How to Paint 7 Easy Underwater Textures & Patterns

Cue up “Under the Sea” and break out your art supplies, because it’s time to learn how to paint underwater textures and patterns! Underwater patterns

Photos and artwork via CakeSpy

Creating underwater patterns and textures with paint is easy, gratifying, and fun to do. It is also appropriate for a number of different types of media. While watercolor is used in the examples below, these methods can just as easily be used with acrylic or gouache, or even with colored pencil or drawing media as well.

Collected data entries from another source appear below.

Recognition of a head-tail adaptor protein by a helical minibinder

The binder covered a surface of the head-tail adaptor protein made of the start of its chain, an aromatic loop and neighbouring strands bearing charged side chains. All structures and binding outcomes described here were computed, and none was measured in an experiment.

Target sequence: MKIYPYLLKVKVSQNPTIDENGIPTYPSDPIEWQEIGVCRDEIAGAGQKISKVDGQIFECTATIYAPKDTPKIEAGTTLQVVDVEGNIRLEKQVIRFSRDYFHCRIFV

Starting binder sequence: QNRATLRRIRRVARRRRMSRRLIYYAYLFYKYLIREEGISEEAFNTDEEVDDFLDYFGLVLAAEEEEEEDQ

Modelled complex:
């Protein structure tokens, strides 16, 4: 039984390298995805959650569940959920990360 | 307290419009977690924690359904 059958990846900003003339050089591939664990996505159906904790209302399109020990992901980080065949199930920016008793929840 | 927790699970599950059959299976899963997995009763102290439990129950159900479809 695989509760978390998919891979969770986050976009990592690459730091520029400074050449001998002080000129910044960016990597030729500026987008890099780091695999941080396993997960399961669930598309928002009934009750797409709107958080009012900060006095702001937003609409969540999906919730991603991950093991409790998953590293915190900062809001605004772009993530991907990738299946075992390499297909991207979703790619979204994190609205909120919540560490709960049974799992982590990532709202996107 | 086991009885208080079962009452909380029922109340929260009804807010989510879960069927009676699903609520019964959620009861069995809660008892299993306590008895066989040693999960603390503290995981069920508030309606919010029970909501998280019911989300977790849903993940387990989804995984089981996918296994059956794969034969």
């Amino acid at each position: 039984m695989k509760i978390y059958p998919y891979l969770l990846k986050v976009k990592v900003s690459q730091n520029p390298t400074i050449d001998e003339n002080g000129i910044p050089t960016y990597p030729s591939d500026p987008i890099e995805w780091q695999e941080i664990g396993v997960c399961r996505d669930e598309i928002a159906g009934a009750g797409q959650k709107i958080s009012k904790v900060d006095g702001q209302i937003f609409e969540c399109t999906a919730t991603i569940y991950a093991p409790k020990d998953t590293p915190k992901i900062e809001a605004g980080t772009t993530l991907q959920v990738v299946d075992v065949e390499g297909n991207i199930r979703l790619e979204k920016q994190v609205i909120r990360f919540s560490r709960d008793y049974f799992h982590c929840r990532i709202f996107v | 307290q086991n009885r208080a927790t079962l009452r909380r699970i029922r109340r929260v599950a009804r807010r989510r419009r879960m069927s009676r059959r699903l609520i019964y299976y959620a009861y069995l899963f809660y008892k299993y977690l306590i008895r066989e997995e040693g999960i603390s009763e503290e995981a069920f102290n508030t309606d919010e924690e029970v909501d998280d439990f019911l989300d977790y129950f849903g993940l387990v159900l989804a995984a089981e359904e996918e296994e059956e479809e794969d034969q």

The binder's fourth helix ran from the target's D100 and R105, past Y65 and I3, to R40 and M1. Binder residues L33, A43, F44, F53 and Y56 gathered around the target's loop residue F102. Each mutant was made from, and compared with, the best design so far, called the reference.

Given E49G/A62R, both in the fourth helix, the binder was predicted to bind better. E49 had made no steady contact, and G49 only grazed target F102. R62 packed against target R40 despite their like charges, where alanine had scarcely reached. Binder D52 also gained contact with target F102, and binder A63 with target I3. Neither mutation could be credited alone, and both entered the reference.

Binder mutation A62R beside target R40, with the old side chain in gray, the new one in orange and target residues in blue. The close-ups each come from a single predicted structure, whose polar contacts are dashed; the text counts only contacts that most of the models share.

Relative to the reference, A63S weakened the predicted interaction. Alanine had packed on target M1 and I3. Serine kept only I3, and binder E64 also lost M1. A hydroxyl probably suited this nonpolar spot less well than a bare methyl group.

With these patterns, you can explore and create underwater textures!

1. Choppy water

If you want a water texture that has a little bit more choppiness, it’s as simple as scalloped lines. Really!

Step 1:

Scalloped lines for waves Paint a scalloped line or two.

Step 2:

Choppy water Continue to create even rows of scalloped lines with some negative space in between the rows, or break up the lines and create them in irregular formations to break up the space.

2. Calm waves

Want to paint a groovy wave pattern? Just paint some wavy lines.

Step 1:

Wavy lines Paint a wavy line or two.

Step 2:

Continue to create even rows of wavy lines with some negative space in between the rows, or break up the lines and create them in irregular formations to break up the space. Experiment with the size of the waves or the width of the lines to customize this simple pattern! Wavy lines Note: With both of the above patterns, you can easily make them unique by playing with a background color, the thickness of lines or even the colors you use to paint. Explore and see how to make these simple patterns perfect for your project!

3. Seaweed

Creating a seaweed pattern makes for a great backdrop for an undersea painting, and it’s incredibly easy to do.

Step 1:

Seaweed pattern Paint a few wavy, freeform upright shapes; almost as if you’re painting a very wavy flower stems but not putting flowers on top.

Step 2:

Repeat, making wavy seaweed shapes of different widths and heights to create visual interest. Some may have multiple tendrils coming off of the same stalk. Seaweed pattern

4. Coral

This simple coral shape is similar to making a seaweed shape, but with a few distinctions.

Step 1:

Coral pattern Start similarly to how you did making seaweed, by painting a few freeform stalks with rounded edges. In the case of coral, you can feel free to make the stalks more rounded. I prefer them thinner, but choose your own adventure!

Step 2:

Coral pattern From the initial stalk, allow several other free form stalks with rounded edges to branch off of it. Make some shorter and some longer to create an interesting visual.

Step 3:

Coral pattern If desired, add a background color or additional colors to your coral pattern. Pretty!

5. Scales

Whether you’re painting fish or mermaids, it’s handy to know how to paint scales.

Step 1:

Create a scalloped line, just as you did to create choppy waves above.

Step 2:

Scalloped lines Create a second scalloped line directly below the first, but stagger it so that the scallops have an alternating pattern.

Step 3:

Continue creating rows as detailed above. Adjust as you see fit! I like to fill in the lines with layers of color, or to use a background color below the scales to create more texture. Scale pattern

6. Starfish

I find this to be one of the easiest yet most gratifying underwater patterns to create. Do it like so:

Step 1:

Starfish outline Paint a languid, rounded-edge star. Don’t worry about it being perfectly symmetrical. You may choose to leave it as an outline or to fill it in with paint. Just like that, you have a starfish!

Step 2:

You can add as many as you like to create a pattern. I like to use a few different colors and create the starfish in a few different sizes to create a more visually interesting pattern. Starfish pattern

7. Sand dollars

Sand dollars make for a pretty pattern and build upon the same shape you used to create a starfish above. Here’s how to do it:

Step 1:

Sand dollar pattern Paint a series of circles in whatever sizes and colors you’d like.

Set 2:

Sand dollar pattern Within each circle, paint an outline of a starfish shape as detailed above.

Step 3:

Sand dollar pattern Paint the space outside of the starfish shape with a second coat of paint, so that the star shape is left slightly lighter than the rest of the sand dollar. Continue until you’ve finished all of the sand dollars.